Start of Block
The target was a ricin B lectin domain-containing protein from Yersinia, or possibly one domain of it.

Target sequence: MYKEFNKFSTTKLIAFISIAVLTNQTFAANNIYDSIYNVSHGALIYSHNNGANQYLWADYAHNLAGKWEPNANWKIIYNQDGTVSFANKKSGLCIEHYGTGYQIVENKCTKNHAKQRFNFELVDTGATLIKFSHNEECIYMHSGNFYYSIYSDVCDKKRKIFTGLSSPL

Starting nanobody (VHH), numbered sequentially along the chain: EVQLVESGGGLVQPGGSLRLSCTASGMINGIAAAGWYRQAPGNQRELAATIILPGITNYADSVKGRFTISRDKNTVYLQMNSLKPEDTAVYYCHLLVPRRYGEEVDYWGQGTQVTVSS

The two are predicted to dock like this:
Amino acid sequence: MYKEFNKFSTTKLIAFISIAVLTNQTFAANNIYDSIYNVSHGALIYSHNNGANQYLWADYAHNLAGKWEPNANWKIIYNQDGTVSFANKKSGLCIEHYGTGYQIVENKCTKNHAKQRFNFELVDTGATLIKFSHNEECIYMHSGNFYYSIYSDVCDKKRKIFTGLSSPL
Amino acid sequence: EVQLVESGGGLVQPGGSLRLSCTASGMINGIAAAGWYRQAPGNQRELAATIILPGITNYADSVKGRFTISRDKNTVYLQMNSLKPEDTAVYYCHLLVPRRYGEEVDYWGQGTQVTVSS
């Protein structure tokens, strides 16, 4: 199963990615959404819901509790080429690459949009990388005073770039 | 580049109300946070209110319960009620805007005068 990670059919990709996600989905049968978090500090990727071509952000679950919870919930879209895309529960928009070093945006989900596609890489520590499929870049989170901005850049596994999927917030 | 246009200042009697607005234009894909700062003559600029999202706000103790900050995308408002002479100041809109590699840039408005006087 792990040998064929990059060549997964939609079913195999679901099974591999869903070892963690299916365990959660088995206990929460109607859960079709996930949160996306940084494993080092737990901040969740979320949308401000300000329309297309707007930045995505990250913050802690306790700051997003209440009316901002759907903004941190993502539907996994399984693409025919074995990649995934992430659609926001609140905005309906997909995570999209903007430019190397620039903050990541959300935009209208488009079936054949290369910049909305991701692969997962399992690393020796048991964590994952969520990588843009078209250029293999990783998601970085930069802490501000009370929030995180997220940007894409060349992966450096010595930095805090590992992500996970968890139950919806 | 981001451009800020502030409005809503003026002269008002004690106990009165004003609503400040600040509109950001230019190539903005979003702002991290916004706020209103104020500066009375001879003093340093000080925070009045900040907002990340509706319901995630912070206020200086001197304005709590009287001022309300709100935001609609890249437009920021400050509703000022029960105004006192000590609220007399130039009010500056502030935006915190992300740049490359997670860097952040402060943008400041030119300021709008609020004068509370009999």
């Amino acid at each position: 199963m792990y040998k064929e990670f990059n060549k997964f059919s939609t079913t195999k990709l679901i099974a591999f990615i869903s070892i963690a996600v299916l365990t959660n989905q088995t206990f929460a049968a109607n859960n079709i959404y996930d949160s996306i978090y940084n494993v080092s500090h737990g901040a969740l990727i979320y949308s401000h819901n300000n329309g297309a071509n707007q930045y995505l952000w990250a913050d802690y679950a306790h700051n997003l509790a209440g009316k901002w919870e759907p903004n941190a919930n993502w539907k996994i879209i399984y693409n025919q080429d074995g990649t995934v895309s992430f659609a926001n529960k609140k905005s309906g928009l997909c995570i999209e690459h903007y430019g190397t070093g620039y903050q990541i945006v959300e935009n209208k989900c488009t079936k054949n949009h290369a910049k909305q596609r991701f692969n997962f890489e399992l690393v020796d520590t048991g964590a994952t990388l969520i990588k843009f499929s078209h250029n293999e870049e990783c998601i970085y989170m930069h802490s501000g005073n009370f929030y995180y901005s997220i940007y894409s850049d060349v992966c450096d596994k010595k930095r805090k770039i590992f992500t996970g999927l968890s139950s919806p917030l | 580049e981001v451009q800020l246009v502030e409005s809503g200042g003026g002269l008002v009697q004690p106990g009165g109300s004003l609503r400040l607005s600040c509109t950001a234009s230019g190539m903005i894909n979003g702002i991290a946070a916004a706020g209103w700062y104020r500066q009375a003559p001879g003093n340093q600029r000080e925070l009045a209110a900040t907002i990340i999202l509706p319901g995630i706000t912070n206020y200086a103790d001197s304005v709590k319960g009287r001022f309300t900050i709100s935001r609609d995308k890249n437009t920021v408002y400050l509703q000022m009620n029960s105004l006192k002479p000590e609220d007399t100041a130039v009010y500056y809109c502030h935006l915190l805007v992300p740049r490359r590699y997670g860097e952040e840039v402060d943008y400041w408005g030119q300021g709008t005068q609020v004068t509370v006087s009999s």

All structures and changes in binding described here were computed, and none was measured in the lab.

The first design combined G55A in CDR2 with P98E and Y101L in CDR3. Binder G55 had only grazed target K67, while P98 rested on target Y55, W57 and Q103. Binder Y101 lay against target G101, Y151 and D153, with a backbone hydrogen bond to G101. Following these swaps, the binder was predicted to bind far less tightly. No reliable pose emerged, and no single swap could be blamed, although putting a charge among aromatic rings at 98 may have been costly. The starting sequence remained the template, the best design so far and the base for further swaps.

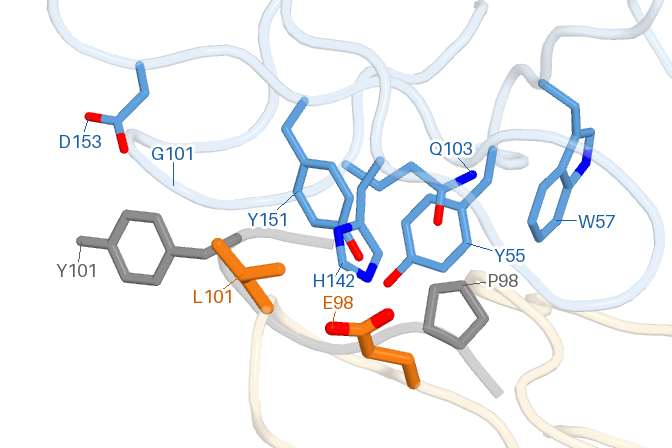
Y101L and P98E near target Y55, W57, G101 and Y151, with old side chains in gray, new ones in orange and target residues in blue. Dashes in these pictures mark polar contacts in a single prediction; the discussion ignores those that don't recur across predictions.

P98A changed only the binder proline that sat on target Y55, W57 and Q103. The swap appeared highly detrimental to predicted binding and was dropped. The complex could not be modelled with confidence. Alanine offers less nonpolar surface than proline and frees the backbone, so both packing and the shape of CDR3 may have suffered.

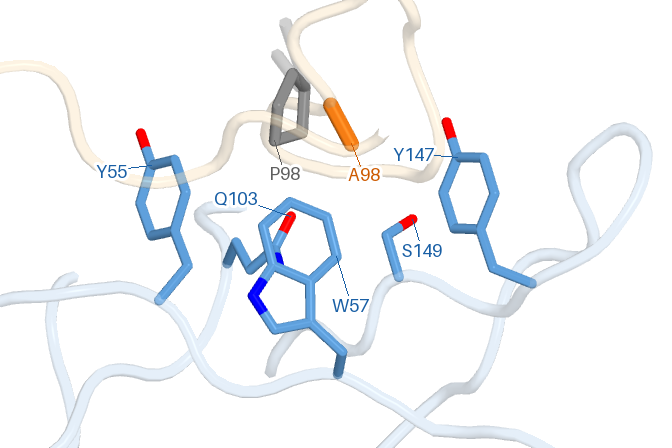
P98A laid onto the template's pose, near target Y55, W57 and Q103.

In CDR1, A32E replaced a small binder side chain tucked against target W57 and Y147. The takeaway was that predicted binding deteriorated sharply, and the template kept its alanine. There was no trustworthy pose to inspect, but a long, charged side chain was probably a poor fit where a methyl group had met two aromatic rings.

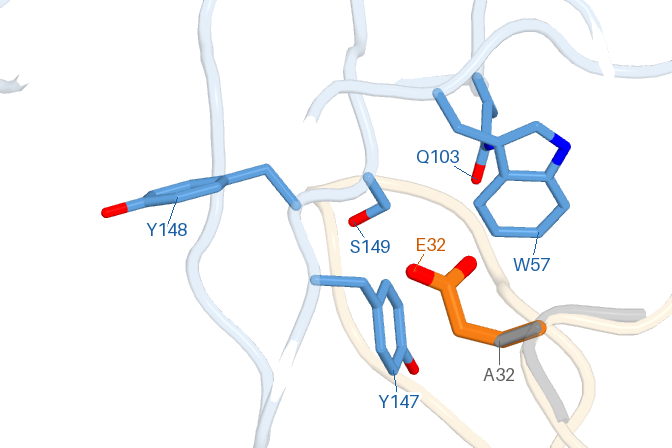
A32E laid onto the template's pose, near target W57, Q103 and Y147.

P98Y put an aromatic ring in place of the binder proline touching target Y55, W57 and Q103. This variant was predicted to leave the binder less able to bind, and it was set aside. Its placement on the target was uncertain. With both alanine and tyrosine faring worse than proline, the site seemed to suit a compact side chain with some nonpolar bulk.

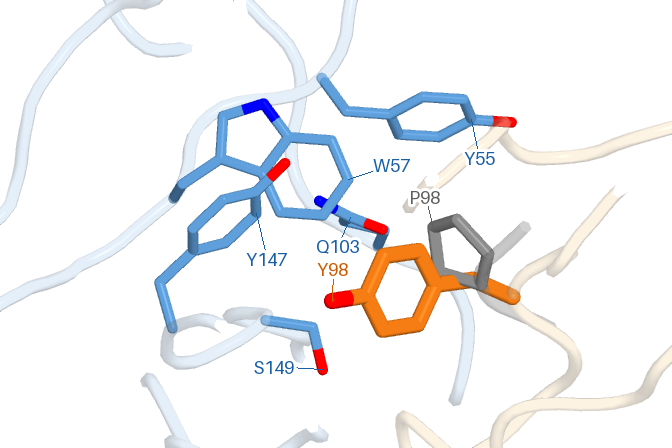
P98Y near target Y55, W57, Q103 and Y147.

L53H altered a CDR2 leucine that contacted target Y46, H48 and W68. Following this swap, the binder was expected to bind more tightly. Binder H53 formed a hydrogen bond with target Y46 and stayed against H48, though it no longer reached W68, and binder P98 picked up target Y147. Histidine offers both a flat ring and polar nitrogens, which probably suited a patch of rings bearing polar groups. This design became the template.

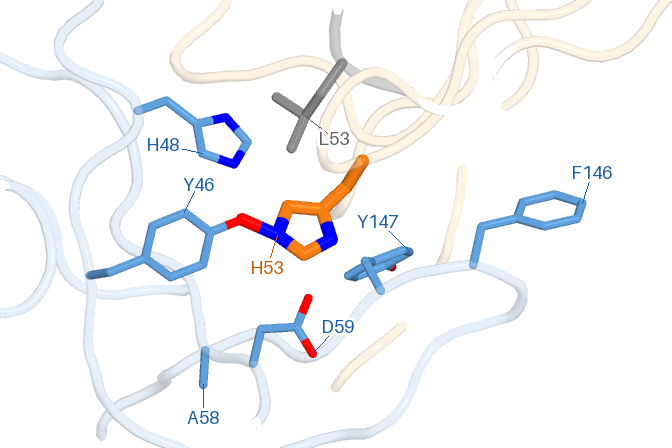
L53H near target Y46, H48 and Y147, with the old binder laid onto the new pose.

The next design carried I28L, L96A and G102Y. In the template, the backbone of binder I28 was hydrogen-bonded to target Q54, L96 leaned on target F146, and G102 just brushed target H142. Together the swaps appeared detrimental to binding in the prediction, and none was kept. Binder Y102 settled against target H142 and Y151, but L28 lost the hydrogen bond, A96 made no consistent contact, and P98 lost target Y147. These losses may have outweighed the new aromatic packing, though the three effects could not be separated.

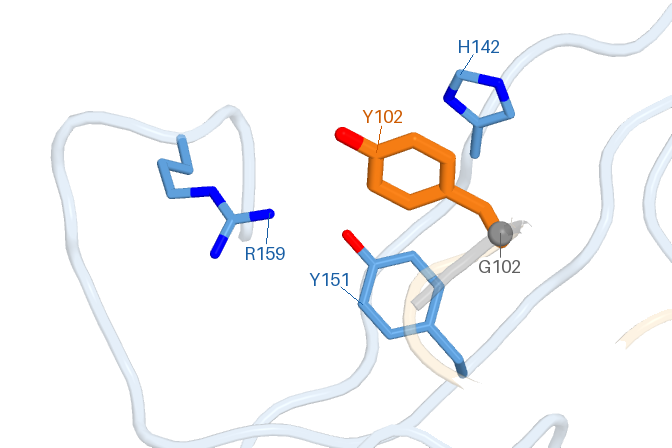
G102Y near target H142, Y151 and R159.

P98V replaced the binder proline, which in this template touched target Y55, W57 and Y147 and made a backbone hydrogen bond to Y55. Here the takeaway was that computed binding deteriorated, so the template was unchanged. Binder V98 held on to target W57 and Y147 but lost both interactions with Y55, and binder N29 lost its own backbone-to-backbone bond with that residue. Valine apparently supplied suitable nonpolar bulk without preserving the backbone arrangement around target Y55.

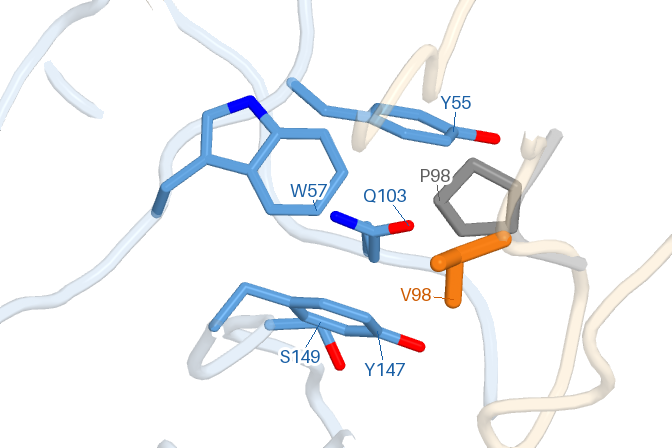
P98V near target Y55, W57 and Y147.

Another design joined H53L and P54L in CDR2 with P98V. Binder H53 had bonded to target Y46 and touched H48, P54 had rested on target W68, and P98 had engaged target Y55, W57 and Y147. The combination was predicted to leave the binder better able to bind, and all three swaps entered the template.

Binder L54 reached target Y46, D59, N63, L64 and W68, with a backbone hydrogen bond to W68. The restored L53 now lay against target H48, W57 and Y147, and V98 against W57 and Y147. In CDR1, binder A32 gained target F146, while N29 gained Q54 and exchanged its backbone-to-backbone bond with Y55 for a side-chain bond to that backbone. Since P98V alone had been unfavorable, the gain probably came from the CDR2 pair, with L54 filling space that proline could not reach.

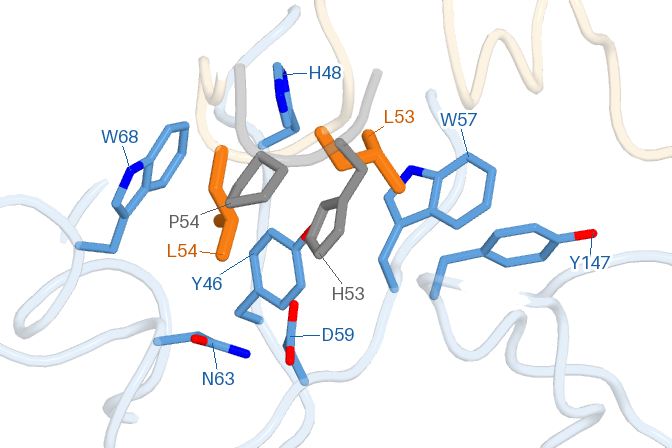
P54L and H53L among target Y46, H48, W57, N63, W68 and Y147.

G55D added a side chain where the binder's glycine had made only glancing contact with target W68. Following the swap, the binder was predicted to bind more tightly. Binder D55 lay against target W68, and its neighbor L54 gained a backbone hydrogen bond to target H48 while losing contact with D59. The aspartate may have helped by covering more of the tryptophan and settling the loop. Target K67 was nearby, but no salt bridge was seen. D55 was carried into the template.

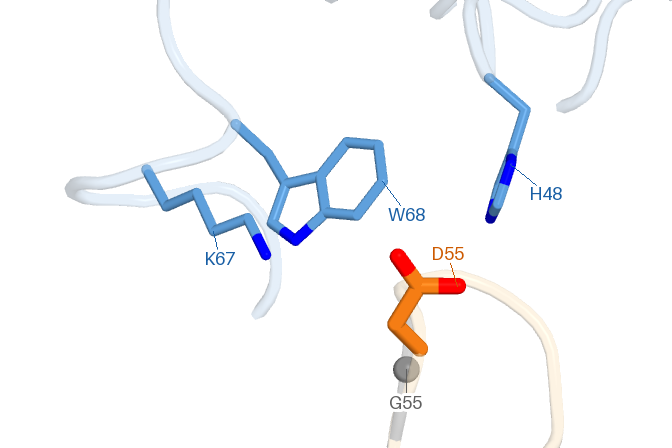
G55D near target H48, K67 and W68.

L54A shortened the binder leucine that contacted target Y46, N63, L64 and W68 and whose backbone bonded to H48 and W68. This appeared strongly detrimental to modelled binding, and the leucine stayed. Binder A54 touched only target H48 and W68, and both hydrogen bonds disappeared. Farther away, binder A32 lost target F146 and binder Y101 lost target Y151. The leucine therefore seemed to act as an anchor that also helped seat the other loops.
End of Block
[TASK BRIEF]
The lines to reproduce run from the one above containing "G102Y near target H142, Y151 and R159." through the one containing "P98V near target Y55, W57 and Y147.". Copy them exactly and leave out all pictures.

[RESPONSE]
G102Y near target H142, Y151 and R159.

P98V replaced the binder proline, which in this template touched target Y55, W57 and Y147 and made a backbone hydrogen bond to Y55. Here the takeaway was that computed binding deteriorated, so the template was unchanged. Binder V98 held on to target W57 and Y147 but lost both interactions with Y55, and binder N29 lost its own backbone-to-backbone bond with that residue. Valine apparently supplied suitable nonpolar bulk without preserving the backbone arrangement around target Y55.

P98V near target Y55, W57 and Y147.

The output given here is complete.